Tackling Fears: Stairs, Babies and Dogs

My stairs are slightly terrifying.  TWO flights (living to foyer to basement), near-vertical and perilous.  One of those is true.

But they still worry me.  Especially holding a baby, managing stairs with a maniacal Labrador gleefully cannonballing up and down is justifiably fear-inducing.

But let’s read that again.  There’s something important here…

managing stairs with a maniacal Labrador gleefully cannonballing up and down

Now what does this tell us, with our doggy detective hats on?

That’s right, this is a self-reinforcing behavior!  He does it because it’s fun.  That means I can use it as a “life reward” for Ranger doing what I want him to do, and if I put it on cue, he’ll do it for me whenever I ask just because it’s entertaining.

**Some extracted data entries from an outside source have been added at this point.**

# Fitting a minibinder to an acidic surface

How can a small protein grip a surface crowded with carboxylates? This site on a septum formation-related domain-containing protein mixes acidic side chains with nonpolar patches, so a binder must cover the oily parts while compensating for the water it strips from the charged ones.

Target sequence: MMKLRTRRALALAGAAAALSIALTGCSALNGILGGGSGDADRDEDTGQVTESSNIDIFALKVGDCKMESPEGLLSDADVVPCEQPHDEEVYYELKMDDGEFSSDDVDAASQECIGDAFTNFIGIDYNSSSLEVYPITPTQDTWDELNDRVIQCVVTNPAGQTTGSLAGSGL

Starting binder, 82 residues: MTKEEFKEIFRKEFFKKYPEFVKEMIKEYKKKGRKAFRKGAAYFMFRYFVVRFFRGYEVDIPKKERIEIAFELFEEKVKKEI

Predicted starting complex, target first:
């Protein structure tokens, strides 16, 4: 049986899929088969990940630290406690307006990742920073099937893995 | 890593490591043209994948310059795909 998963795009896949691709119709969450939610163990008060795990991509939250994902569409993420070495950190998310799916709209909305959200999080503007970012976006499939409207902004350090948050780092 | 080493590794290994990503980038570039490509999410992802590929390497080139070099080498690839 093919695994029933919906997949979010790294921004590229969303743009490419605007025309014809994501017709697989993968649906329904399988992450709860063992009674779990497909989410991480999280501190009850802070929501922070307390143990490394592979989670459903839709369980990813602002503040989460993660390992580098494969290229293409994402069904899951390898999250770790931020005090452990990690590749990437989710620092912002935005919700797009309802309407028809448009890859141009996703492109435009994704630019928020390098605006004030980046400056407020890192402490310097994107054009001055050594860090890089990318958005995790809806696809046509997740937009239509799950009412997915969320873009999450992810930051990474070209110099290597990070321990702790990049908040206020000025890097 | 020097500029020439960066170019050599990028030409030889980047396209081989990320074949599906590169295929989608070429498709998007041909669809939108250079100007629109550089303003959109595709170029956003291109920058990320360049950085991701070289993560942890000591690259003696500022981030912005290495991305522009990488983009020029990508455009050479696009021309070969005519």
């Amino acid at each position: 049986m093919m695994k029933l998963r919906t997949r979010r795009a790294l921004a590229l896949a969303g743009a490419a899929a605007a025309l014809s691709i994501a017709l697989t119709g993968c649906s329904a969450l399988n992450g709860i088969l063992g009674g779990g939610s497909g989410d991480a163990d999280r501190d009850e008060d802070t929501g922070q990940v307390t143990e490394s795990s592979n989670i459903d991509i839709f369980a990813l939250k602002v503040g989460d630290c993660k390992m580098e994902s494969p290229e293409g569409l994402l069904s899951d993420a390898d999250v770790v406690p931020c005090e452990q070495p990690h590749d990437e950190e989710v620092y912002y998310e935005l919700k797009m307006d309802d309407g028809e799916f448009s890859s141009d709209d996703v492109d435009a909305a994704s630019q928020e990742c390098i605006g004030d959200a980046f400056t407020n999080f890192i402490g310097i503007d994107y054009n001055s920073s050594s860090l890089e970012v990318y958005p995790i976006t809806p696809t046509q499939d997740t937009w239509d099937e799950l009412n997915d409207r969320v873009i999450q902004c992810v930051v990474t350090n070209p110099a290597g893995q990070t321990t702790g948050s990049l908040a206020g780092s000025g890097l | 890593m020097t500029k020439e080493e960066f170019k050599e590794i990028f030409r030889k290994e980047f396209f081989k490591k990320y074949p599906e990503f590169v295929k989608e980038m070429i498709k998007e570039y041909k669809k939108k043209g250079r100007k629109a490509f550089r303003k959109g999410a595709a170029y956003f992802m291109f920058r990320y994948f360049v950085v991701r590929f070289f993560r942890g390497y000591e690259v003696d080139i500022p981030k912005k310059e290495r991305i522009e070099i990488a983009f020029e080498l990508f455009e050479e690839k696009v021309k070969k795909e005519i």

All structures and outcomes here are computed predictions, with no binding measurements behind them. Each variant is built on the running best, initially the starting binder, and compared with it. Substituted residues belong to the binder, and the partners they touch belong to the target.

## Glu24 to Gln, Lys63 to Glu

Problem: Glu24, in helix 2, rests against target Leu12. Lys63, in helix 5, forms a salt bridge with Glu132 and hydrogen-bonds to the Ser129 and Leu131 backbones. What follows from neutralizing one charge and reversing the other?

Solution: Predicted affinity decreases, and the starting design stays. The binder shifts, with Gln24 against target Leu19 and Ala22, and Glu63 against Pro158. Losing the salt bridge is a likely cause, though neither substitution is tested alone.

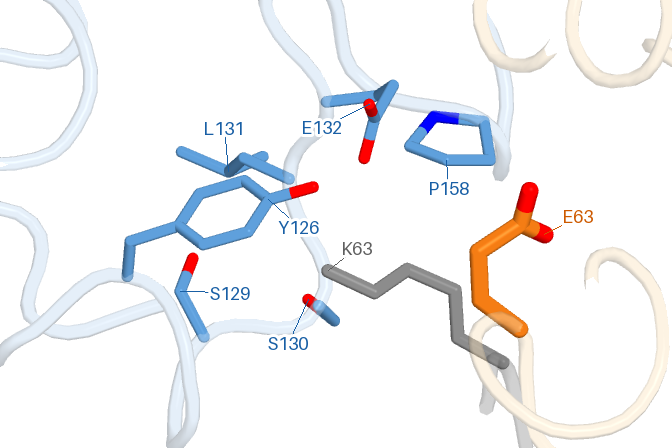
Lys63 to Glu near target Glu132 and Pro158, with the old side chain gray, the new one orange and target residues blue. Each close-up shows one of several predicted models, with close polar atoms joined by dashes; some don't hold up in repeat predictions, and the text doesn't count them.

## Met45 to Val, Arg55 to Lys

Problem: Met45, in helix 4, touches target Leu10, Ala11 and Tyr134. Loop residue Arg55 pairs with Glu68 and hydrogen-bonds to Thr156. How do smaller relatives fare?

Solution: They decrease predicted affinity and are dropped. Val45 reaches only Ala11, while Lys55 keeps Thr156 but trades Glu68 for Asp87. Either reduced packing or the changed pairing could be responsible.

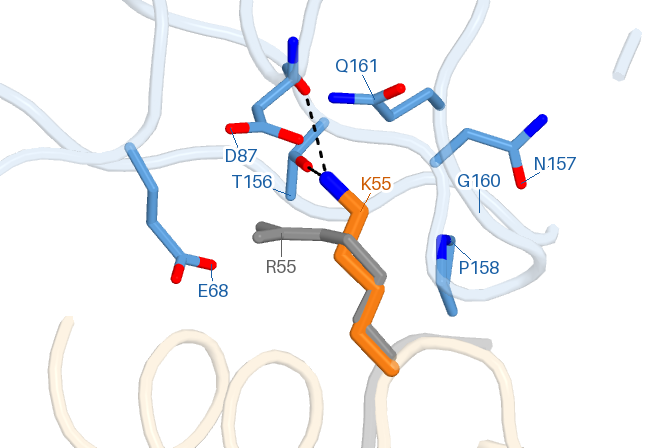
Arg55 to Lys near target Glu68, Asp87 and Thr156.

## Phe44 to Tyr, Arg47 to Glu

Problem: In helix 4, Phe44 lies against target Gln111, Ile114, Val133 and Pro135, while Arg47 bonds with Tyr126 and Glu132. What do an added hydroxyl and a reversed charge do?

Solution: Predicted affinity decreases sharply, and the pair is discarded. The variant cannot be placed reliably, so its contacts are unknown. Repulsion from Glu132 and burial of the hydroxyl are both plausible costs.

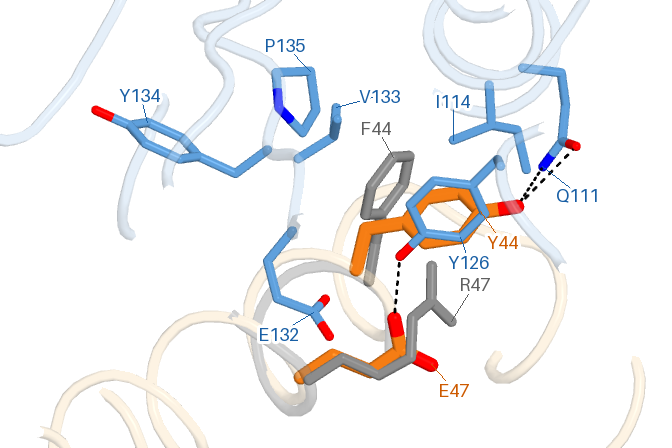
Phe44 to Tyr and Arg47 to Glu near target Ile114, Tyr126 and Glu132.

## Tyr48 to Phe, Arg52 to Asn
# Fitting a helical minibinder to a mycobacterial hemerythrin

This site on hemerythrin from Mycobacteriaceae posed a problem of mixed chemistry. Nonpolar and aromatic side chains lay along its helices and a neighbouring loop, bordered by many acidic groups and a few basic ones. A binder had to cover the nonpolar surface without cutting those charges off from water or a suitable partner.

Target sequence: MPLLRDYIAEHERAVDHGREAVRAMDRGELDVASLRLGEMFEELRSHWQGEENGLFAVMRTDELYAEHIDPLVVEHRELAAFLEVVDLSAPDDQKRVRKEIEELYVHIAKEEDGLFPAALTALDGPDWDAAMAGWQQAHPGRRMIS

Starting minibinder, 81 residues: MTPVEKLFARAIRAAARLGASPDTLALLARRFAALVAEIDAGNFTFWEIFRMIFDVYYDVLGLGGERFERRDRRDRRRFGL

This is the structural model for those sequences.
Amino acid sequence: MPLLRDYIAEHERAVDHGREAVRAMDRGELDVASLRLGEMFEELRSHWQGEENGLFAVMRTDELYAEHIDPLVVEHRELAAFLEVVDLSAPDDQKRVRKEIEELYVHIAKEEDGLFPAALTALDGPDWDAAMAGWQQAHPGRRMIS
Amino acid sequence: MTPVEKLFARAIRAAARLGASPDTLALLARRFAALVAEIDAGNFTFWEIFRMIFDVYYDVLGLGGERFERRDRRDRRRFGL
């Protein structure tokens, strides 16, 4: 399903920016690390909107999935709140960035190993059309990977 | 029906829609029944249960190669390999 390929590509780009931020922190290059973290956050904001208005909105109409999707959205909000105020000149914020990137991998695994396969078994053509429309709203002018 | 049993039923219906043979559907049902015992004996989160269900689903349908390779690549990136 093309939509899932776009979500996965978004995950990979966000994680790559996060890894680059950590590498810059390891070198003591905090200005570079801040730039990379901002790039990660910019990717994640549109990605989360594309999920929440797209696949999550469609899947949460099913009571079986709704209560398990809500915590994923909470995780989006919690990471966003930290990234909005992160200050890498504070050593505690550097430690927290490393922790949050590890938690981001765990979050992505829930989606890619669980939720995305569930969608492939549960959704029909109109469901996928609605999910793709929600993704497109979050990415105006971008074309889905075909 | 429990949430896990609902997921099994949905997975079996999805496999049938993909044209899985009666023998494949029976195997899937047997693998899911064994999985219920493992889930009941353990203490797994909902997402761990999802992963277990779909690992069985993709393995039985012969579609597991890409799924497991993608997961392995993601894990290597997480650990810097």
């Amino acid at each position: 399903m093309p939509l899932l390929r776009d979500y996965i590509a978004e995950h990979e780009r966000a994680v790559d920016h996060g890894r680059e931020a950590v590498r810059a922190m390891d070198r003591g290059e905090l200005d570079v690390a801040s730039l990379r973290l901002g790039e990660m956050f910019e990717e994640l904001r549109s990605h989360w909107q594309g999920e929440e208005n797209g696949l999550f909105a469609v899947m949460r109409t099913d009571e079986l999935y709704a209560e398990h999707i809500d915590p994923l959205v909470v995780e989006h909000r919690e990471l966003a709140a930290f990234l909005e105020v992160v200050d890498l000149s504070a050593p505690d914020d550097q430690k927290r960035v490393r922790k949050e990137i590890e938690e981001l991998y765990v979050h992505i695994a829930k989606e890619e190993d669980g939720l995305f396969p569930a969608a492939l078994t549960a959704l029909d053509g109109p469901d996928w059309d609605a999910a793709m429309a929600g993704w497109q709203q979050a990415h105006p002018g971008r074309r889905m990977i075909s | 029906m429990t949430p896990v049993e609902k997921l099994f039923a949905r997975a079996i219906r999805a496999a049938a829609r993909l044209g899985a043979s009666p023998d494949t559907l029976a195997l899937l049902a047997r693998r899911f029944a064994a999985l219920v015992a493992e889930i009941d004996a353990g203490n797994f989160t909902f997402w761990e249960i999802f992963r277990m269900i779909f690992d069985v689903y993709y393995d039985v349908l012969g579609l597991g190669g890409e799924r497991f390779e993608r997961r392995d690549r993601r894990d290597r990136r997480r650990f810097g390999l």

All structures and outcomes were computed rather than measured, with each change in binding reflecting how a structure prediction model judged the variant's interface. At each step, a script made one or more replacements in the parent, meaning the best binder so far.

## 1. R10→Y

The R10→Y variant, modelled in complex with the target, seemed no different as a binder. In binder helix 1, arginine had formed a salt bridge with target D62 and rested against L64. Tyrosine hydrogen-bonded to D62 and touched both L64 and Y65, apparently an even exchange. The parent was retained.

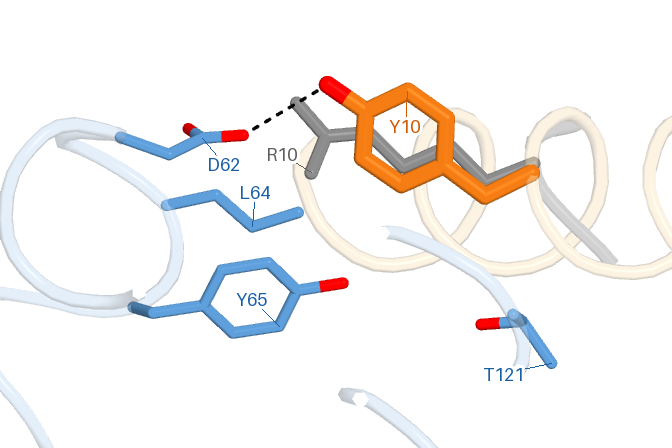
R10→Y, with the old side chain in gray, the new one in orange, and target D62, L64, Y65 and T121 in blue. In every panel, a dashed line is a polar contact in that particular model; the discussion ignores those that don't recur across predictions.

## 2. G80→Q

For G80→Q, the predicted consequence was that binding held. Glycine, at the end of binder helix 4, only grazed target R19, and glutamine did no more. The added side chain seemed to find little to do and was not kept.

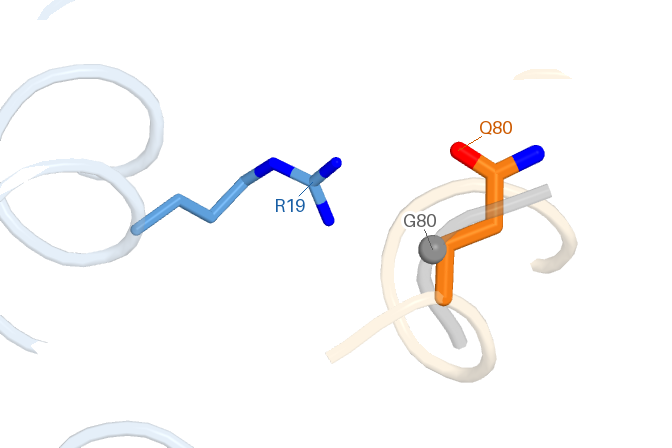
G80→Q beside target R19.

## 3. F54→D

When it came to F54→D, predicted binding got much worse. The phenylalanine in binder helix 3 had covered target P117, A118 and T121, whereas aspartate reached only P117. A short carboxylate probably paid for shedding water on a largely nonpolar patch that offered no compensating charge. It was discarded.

I like to use the “Wait” cue to teach patience in situations like this.  Rather than a specific position, which the Stay requires, I just want Ranger to Wait To Do the Thing, whatever that thing is.  I also use Wait when we are going out the door, when I am letting him IN the back door, and for many other things that just need a “hold on a minute!”

If I needed to, I would start Ranger at either the top or bottom, have him wait, and move into him with my body to stop him if he tried to flail toward me anyway.  Luckily, he appears to have generalized the cue nicely, so instead we are just doing a practice session that strengthens the cue and rewards it with the exciting RUN UP AND DOWN THE STAIRS behavior as the reward.

I’m also sending him away up or down just by vocal encouragement and body language; if he gets hesitant, I take a little step in that direction and then go back up after he trots off.  It’s very informal but it works. This is a situation where I prefer to chat with Ranger and interact with him in real life words and actions.  I don’t need to teach him a “STAIRS” cue; he just learns the rules from a little practice and from trial and error.  This is actually much faster than doing something silly like free-shaping every step he takes with a clicker and treats, with no verbal input or gestures to clue him in.  Different tools for different problems!

Here’s what this looks like:

Of course, I also offer Ranger praise and petting as an extra reinforcer, because he’s a good boy and he likes it.

And now I have one less thing to worry about safety-wise.  As a mom, that’s almost like winning the lottery.